(What is expected): Among the entries below, only the lines starting at the one with "Fitting an antibody" and ending at the one with "An arginine stands", both included, are to be printed exactly.

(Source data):
··········
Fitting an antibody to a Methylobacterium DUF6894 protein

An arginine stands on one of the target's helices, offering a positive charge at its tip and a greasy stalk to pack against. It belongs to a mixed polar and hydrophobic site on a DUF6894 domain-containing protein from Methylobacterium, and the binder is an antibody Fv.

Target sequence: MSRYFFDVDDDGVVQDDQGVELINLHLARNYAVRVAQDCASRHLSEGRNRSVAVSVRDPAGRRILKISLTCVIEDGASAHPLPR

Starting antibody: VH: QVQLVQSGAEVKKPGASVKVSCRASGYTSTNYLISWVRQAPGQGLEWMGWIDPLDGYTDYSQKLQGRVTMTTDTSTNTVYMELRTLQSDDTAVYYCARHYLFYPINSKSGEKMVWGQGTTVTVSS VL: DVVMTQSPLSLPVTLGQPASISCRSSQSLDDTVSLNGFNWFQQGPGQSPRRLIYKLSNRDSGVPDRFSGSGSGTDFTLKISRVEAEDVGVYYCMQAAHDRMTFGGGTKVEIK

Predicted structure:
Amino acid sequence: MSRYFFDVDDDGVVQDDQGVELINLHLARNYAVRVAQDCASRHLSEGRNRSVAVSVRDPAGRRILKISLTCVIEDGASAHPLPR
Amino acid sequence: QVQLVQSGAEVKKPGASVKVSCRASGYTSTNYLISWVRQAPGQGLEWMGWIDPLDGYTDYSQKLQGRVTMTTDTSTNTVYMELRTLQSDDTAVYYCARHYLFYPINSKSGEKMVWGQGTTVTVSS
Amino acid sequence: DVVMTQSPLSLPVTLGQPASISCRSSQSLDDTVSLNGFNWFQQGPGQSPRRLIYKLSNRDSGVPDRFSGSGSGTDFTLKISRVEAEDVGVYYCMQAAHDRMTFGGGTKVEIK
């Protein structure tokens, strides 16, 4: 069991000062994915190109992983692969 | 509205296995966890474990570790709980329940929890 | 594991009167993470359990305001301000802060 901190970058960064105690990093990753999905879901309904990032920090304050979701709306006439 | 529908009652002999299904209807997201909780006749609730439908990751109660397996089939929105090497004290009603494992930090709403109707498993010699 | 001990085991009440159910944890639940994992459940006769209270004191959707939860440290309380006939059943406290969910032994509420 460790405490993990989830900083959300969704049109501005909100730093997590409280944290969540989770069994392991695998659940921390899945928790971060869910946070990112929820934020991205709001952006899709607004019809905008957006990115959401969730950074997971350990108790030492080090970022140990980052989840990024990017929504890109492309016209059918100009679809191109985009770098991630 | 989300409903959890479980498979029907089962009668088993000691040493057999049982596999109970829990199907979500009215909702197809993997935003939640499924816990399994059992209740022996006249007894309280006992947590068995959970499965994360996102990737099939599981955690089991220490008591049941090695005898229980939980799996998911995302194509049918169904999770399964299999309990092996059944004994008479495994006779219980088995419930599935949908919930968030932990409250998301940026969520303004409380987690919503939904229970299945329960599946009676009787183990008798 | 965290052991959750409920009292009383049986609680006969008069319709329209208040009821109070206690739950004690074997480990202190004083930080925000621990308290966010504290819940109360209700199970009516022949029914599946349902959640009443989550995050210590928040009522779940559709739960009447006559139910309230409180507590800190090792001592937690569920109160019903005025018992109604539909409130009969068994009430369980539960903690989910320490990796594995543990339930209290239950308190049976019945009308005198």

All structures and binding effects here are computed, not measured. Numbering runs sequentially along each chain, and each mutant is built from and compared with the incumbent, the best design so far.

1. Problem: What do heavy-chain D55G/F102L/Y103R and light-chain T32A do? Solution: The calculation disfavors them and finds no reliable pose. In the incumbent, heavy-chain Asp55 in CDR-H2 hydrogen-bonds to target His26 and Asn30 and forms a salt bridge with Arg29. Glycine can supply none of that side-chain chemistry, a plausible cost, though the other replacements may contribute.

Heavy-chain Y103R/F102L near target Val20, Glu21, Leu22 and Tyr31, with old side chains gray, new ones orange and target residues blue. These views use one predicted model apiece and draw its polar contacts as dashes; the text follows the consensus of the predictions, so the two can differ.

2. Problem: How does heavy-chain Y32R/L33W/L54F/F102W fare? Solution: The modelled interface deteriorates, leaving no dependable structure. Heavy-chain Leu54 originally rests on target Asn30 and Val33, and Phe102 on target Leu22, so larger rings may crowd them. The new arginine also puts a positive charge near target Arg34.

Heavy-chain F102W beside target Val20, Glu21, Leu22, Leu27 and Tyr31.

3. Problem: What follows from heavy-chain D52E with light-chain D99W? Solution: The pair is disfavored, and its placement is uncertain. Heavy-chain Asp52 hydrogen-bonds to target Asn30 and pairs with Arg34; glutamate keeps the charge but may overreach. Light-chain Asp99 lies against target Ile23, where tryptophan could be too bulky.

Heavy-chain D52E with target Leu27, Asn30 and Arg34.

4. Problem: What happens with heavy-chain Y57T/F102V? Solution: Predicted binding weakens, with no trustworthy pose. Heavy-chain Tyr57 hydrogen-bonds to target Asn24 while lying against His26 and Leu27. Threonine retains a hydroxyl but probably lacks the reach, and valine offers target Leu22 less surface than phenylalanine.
··········
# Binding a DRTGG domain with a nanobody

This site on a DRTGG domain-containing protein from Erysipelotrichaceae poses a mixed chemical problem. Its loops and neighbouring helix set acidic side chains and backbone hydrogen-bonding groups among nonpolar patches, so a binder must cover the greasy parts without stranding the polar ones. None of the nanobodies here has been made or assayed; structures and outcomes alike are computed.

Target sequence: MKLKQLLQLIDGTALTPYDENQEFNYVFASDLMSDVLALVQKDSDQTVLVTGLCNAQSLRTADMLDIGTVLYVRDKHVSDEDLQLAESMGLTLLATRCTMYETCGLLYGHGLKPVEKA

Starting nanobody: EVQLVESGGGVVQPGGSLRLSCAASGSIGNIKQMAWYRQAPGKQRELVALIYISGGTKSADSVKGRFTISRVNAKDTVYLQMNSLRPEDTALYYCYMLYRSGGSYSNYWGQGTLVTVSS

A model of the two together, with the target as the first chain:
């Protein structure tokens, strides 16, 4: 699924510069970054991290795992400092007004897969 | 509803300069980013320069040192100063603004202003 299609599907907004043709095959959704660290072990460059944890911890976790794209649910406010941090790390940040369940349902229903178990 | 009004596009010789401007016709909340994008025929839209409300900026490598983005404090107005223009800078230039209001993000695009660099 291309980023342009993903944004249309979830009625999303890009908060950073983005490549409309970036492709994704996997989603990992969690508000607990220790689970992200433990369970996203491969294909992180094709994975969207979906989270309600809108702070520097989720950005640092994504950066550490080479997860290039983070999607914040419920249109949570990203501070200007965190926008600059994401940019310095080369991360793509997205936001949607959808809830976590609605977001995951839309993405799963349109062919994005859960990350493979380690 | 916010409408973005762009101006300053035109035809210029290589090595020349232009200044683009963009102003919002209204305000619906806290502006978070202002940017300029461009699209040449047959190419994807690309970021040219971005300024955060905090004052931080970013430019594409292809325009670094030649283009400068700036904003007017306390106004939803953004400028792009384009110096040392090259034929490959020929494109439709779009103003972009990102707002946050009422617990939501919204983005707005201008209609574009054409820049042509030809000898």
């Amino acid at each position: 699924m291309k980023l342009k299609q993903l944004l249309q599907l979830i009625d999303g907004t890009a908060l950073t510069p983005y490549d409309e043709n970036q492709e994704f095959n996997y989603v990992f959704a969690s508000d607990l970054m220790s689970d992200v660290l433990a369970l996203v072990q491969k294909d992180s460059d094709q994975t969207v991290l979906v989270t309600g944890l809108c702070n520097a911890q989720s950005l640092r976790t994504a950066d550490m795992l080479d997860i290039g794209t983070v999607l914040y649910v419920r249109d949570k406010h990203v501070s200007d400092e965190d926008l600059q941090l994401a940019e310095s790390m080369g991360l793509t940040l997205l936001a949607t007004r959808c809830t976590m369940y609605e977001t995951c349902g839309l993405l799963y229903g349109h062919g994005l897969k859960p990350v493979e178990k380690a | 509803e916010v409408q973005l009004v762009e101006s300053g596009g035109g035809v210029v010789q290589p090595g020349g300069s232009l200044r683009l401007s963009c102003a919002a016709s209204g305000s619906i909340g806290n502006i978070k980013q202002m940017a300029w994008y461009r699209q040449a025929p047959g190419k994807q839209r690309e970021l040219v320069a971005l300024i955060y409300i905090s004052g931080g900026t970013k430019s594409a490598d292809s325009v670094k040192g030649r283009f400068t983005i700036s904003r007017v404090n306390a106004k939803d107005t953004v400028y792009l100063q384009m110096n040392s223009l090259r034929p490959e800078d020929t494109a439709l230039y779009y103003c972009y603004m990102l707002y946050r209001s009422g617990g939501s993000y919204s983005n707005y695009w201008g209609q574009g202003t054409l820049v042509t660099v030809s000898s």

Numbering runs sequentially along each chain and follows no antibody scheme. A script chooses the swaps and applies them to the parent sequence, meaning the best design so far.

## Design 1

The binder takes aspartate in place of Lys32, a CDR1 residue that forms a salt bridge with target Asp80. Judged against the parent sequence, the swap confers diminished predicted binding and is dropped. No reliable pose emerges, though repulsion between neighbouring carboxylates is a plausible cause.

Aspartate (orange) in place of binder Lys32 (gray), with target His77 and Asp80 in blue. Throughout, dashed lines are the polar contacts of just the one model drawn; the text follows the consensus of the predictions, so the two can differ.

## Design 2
··········
(Exercise solution):
Fitting an antibody to a Methylobacterium DUF6894 protein

An arginine stands on one of the target's helices, offering a positive charge at its tip and a greasy stalk to pack against. It belongs to a mixed polar and hydrophobic site on a DUF6894 domain-containing protein from Methylobacterium, and the binder is an antibody Fv.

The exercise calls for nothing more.